• _WHAT YOU WILL DO_: Keep every line in which "MEKKILSKRIIPNDLFFEQVKERLNAGQKVKIPVAGKSMEPFLQNGDLVVLKKFEEKDLINGKIVLAYFNNAYVLHRIVKIKKGLVTLAGDGNIQQVEIISNKDILAVVVSAYRGENELNINTLLGQIWYKLRIVRAVYNKIFGIK" occurs and drop the rest of the data.

(Extracted records)
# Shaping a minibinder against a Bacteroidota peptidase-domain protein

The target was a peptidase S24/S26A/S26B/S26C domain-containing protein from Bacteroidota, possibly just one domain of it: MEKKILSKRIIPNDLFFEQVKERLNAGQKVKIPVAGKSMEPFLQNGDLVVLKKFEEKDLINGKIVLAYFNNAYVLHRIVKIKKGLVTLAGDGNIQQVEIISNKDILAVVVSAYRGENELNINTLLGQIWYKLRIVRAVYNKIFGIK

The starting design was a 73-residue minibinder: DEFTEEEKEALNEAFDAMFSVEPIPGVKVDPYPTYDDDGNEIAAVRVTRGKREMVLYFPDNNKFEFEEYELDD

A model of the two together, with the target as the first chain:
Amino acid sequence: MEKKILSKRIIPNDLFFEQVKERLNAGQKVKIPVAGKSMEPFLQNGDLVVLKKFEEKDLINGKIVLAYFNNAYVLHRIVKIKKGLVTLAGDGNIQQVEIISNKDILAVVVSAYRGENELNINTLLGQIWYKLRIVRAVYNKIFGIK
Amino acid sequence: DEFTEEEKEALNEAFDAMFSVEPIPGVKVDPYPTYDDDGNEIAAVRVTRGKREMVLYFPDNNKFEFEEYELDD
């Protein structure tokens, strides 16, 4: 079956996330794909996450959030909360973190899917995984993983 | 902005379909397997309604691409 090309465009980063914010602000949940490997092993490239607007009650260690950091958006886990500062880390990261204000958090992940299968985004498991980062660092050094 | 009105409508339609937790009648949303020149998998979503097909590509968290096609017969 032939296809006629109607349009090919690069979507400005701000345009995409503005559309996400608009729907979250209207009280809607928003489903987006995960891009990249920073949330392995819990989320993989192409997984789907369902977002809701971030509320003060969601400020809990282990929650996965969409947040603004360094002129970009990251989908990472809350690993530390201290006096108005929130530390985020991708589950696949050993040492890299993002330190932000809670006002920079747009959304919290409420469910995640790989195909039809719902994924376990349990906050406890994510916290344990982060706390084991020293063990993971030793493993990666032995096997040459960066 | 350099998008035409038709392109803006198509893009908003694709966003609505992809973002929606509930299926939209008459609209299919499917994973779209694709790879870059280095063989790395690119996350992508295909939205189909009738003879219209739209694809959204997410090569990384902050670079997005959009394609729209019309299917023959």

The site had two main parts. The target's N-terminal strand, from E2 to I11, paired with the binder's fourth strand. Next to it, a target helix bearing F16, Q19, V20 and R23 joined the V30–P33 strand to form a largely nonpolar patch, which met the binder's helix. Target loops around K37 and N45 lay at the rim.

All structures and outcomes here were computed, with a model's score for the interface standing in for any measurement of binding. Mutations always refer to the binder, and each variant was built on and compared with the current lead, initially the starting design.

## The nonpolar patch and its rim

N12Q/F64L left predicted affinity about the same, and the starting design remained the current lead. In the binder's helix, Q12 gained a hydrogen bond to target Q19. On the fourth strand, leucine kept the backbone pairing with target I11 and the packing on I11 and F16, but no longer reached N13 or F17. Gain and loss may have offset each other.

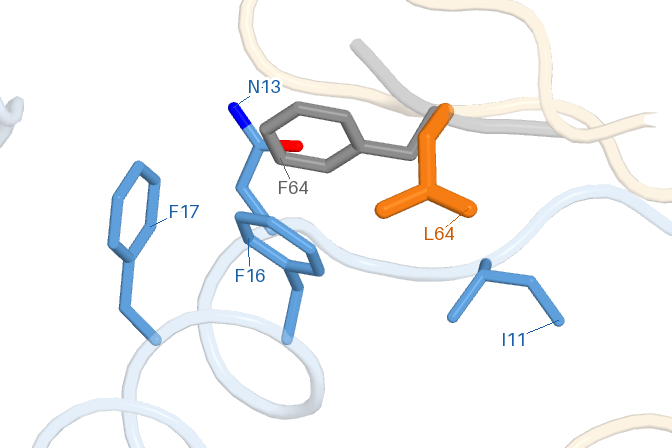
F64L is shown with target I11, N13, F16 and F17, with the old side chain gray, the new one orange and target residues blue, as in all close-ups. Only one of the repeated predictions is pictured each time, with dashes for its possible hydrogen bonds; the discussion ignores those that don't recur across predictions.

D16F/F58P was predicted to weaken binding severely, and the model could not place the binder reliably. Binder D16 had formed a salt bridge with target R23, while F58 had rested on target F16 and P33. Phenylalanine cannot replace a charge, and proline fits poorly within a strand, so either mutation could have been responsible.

• _EXERCISE SOLUTION_:
The target was a peptidase S24/S26A/S26B/S26C domain-containing protein from Bacteroidota, possibly just one domain of it: MEKKILSKRIIPNDLFFEQVKERLNAGQKVKIPVAGKSMEPFLQNGDLVVLKKFEEKDLINGKIVLAYFNNAYVLHRIVKIKKGLVTLAGDGNIQQVEIISNKDILAVVVSAYRGENELNINTLLGQIWYKLRIVRAVYNKIFGIK
Amino acid sequence: MEKKILSKRIIPNDLFFEQVKERLNAGQKVKIPVAGKSMEPFLQNGDLVVLKKFEEKDLINGKIVLAYFNNAYVLHRIVKIKKGLVTLAGDGNIQQVEIISNKDILAVVVSAYRGENELNINTLLGQIWYKLRIVRAVYNKIFGIK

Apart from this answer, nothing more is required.